_Task prompt:_
Would you retype each of the records exactly as shown?

━━━━━━━━━━

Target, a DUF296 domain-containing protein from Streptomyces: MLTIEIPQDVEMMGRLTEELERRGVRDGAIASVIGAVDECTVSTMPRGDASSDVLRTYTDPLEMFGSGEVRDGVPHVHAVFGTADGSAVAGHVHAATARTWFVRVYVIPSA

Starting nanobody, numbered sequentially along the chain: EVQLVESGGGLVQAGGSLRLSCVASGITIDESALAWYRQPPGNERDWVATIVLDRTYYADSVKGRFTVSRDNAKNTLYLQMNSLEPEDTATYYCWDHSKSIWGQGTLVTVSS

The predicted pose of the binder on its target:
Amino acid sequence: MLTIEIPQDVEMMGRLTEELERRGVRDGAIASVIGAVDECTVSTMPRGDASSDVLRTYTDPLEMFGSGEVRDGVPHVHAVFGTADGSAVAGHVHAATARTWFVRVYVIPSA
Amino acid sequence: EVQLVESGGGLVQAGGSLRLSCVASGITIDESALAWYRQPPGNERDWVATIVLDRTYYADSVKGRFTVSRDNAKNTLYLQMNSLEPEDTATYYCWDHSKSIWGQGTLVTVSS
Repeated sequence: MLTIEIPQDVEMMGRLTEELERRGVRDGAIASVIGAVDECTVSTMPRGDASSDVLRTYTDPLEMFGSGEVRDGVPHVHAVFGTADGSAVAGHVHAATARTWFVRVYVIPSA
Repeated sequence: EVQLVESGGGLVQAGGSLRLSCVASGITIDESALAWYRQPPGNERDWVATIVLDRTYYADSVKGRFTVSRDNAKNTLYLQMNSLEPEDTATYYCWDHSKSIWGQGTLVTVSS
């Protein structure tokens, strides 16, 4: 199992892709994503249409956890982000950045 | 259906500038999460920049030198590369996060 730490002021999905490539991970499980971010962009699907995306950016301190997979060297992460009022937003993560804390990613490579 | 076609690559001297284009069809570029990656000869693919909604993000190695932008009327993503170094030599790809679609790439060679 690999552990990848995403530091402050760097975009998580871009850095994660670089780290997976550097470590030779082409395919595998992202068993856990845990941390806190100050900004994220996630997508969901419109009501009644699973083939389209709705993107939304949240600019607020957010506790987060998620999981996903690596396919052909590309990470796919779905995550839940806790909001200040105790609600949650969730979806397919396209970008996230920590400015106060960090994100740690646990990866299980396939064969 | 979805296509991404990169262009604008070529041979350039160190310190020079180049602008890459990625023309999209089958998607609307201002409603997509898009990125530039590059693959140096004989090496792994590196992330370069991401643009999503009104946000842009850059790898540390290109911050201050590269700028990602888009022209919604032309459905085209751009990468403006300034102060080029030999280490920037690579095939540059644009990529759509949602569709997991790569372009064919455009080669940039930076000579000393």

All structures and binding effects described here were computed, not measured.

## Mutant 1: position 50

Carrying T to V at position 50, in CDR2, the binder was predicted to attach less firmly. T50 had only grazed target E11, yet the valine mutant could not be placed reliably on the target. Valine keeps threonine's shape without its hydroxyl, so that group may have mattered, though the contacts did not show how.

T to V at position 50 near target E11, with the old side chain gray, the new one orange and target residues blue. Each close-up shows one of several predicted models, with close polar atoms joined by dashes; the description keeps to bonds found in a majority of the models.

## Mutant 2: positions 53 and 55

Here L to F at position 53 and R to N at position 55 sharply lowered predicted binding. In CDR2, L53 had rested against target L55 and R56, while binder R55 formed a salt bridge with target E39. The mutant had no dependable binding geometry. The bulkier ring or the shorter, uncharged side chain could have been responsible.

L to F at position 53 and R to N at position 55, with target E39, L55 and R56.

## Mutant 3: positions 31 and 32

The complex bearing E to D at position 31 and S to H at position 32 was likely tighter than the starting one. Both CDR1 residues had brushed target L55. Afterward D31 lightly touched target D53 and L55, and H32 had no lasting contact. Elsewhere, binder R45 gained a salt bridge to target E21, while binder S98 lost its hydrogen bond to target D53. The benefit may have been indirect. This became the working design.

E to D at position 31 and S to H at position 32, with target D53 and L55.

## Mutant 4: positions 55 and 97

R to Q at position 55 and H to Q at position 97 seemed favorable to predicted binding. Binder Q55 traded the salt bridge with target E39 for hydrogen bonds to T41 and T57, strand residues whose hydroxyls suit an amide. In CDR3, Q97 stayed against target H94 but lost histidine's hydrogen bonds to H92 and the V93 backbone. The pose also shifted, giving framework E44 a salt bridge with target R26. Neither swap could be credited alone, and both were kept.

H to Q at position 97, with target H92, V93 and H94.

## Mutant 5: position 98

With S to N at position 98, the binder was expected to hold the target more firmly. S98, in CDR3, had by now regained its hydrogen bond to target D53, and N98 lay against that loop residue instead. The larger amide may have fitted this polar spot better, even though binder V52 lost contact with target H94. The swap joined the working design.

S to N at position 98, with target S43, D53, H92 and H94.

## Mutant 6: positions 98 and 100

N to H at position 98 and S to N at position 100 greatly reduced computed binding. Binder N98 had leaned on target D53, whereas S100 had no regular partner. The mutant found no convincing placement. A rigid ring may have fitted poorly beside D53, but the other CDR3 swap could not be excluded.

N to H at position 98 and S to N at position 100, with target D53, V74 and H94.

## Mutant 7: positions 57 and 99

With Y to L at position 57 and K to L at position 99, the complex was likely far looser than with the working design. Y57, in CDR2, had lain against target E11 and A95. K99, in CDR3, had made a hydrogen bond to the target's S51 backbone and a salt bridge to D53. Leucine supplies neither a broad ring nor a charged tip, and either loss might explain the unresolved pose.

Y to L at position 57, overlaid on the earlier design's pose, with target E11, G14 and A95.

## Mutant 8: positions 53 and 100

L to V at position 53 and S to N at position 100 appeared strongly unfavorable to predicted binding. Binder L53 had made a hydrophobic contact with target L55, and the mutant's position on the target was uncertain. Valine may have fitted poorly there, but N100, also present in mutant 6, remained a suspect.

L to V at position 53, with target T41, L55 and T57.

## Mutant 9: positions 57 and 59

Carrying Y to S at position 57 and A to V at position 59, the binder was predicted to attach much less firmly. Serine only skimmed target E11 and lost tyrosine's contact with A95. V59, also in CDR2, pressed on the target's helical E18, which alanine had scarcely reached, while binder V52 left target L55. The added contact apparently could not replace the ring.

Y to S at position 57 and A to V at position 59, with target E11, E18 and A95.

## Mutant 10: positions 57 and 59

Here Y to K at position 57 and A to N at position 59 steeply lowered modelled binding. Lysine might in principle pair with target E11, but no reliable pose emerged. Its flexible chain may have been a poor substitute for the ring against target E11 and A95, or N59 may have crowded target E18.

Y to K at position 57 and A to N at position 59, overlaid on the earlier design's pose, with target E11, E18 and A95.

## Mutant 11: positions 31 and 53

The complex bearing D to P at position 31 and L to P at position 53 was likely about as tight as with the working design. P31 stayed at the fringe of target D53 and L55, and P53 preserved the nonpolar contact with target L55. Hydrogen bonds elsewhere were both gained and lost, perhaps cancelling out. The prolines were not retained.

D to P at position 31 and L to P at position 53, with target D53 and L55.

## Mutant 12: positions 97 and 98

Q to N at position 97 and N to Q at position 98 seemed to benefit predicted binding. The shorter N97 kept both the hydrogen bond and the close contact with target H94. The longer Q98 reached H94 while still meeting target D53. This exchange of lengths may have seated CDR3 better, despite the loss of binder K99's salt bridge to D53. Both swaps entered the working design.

━━━━━━━━━━

_Answer box:_
Target, a DUF296 domain-containing protein from Streptomyces: MLTIEIPQDVEMMGRLTEELERRGVRDGAIASVIGAVDECTVSTMPRGDASSDVLRTYTDPLEMFGSGEVRDGVPHVHAVFGTADGSAVAGHVHAATARTWFVRVYVIPSA

Starting nanobody, numbered sequentially along the chain: EVQLVESGGGLVQAGGSLRLSCVASGITIDESALAWYRQPPGNERDWVATIVLDRTYYADSVKGRFTVSRDNAKNTLYLQMNSLEPEDTATYYCWDHSKSIWGQGTLVTVSS

The predicted pose of the binder on its target:
Amino acid sequence: MLTIEIPQDVEMMGRLTEELERRGVRDGAIASVIGAVDECTVSTMPRGDASSDVLRTYTDPLEMFGSGEVRDGVPHVHAVFGTADGSAVAGHVHAATARTWFVRVYVIPSA
Amino acid sequence: EVQLVESGGGLVQAGGSLRLSCVASGITIDESALAWYRQPPGNERDWVATIVLDRTYYADSVKGRFTVSRDNAKNTLYLQMNSLEPEDTATYYCWDHSKSIWGQGTLVTVSS
Repeated sequence: MLTIEIPQDVEMMGRLTEELERRGVRDGAIASVIGAVDECTVSTMPRGDASSDVLRTYTDPLEMFGSGEVRDGVPHVHAVFGTADGSAVAGHVHAATARTWFVRVYVIPSA
Repeated sequence: EVQLVESGGGLVQAGGSLRLSCVASGITIDESALAWYRQPPGNERDWVATIVLDRTYYADSVKGRFTVSRDNAKNTLYLQMNSLEPEDTATYYCWDHSKSIWGQGTLVTVSS
């Protein structure tokens, strides 16, 4: 199992892709994503249409956890982000950045 | 259906500038999460920049030198590369996060 730490002021999905490539991970499980971010962009699907995306950016301190997979060297992460009022937003993560804390990613490579 | 076609690559001297284009069809570029990656000869693919909604993000190695932008009327993503170094030599790809679609790439060679 690999552990990848995403530091402050760097975009998580871009850095994660670089780290997976550097470590030779082409395919595998992202068993856990845990941390806190100050900004994220996630997508969901419109009501009644699973083939389209709705993107939304949240600019607020957010506790987060998620999981996903690596396919052909590309990470796919779905995550839940806790909001200040105790609600949650969730979806397919396209970008996230920590400015106060960090994100740690646990990866299980396939064969 | 979805296509991404990169262009604008070529041979350039160190310190020079180049602008890459990625023309999209089958998607609307201002409603997509898009990125530039590059693959140096004989090496792994590196992330370069991401643009999503009104946000842009850059790898540390290109911050201050590269700028990602888009022209919604032309459905085209751009990468403006300034102060080029030999280490920037690579095939540059644009990529759509949602569709997991790569372009064919455009080669940039930076000579000393």

All structures and binding effects described here were computed, not measured.

## Mutant 1: position 50

Carrying T to V at position 50, in CDR2, the binder was predicted to attach less firmly. T50 had only grazed target E11, yet the valine mutant could not be placed reliably on the target. Valine keeps threonine's shape without its hydroxyl, so that group may have mattered, though the contacts did not show how.

T to V at position 50 near target E11, with the old side chain gray, the new one orange and target residues blue. Each close-up shows one of several predicted models, with close polar atoms joined by dashes; the description keeps to bonds found in a majority of the models.

## Mutant 2: positions 53 and 55

Here L to F at position 53 and R to N at position 55 sharply lowered predicted binding. In CDR2, L53 had rested against target L55 and R56, while binder R55 formed a salt bridge with target E39. The mutant had no dependable binding geometry. The bulkier ring or the shorter, uncharged side chain could have been responsible.

L to F at position 53 and R to N at position 55, with target E39, L55 and R56.

## Mutant 3: positions 31 and 32

The complex bearing E to D at position 31 and S to H at position 32 was likely tighter than the starting one. Both CDR1 residues had brushed target L55. Afterward D31 lightly touched target D53 and L55, and H32 had no lasting contact. Elsewhere, binder R45 gained a salt bridge to target E21, while binder S98 lost its hydrogen bond to target D53. The benefit may have been indirect. This became the working design.

E to D at position 31 and S to H at position 32, with target D53 and L55.

## Mutant 4: positions 55 and 97

R to Q at position 55 and H to Q at position 97 seemed favorable to predicted binding. Binder Q55 traded the salt bridge with target E39 for hydrogen bonds to T41 and T57, strand residues whose hydroxyls suit an amide. In CDR3, Q97 stayed against target H94 but lost histidine's hydrogen bonds to H92 and the V93 backbone. The pose also shifted, giving framework E44 a salt bridge with target R26. Neither swap could be credited alone, and both were kept.

H to Q at position 97, with target H92, V93 and H94.

## Mutant 5: position 98

With S to N at position 98, the binder was expected to hold the target more firmly. S98, in CDR3, had by now regained its hydrogen bond to target D53, and N98 lay against that loop residue instead. The larger amide may have fitted this polar spot better, even though binder V52 lost contact with target H94. The swap joined the working design.

S to N at position 98, with target S43, D53, H92 and H94.

## Mutant 6: positions 98 and 100

N to H at position 98 and S to N at position 100 greatly reduced computed binding. Binder N98 had leaned on target D53, whereas S100 had no regular partner. The mutant found no convincing placement. A rigid ring may have fitted poorly beside D53, but the other CDR3 swap could not be excluded.

N to H at position 98 and S to N at position 100, with target D53, V74 and H94.

## Mutant 7: positions 57 and 99

With Y to L at position 57 and K to L at position 99, the complex was likely far looser than with the working design. Y57, in CDR2, had lain against target E11 and A95. K99, in CDR3, had made a hydrogen bond to the target's S51 backbone and a salt bridge to D53. Leucine supplies neither a broad ring nor a charged tip, and either loss might explain the unresolved pose.

Y to L at position 57, overlaid on the earlier design's pose, with target E11, G14 and A95.

## Mutant 8: positions 53 and 100

L to V at position 53 and S to N at position 100 appeared strongly unfavorable to predicted binding. Binder L53 had made a hydrophobic contact with target L55, and the mutant's position on the target was uncertain. Valine may have fitted poorly there, but N100, also present in mutant 6, remained a suspect.

L to V at position 53, with target T41, L55 and T57.

## Mutant 9: positions 57 and 59

Carrying Y to S at position 57 and A to V at position 59, the binder was predicted to attach much less firmly. Serine only skimmed target E11 and lost tyrosine's contact with A95. V59, also in CDR2, pressed on the target's helical E18, which alanine had scarcely reached, while binder V52 left target L55. The added contact apparently could not replace the ring.

Y to S at position 57 and A to V at position 59, with target E11, E18 and A95.

## Mutant 10: positions 57 and 59

Here Y to K at position 57 and A to N at position 59 steeply lowered modelled binding. Lysine might in principle pair with target E11, but no reliable pose emerged. Its flexible chain may have been a poor substitute for the ring against target E11 and A95, or N59 may have crowded target E18.

Y to K at position 57 and A to N at position 59, overlaid on the earlier design's pose, with target E11, E18 and A95.

## Mutant 11: positions 31 and 53

The complex bearing D to P at position 31 and L to P at position 53 was likely about as tight as with the working design. P31 stayed at the fringe of target D53 and L55, and P53 preserved the nonpolar contact with target L55. Hydrogen bonds elsewhere were both gained and lost, perhaps cancelling out. The prolines were not retained.

D to P at position 31 and L to P at position 53, with target D53 and L55.

## Mutant 12: positions 97 and 98

Q to N at position 97 and N to Q at position 98 seemed to benefit predicted binding. The shorter N97 kept both the hydrogen bond and the close contact with target H94. The longer Q98 reached H94 while still meeting target D53. This exchange of lengths may have seated CDR3 better, despite the loss of binder K99's salt bridge to D53. Both swaps entered the working design.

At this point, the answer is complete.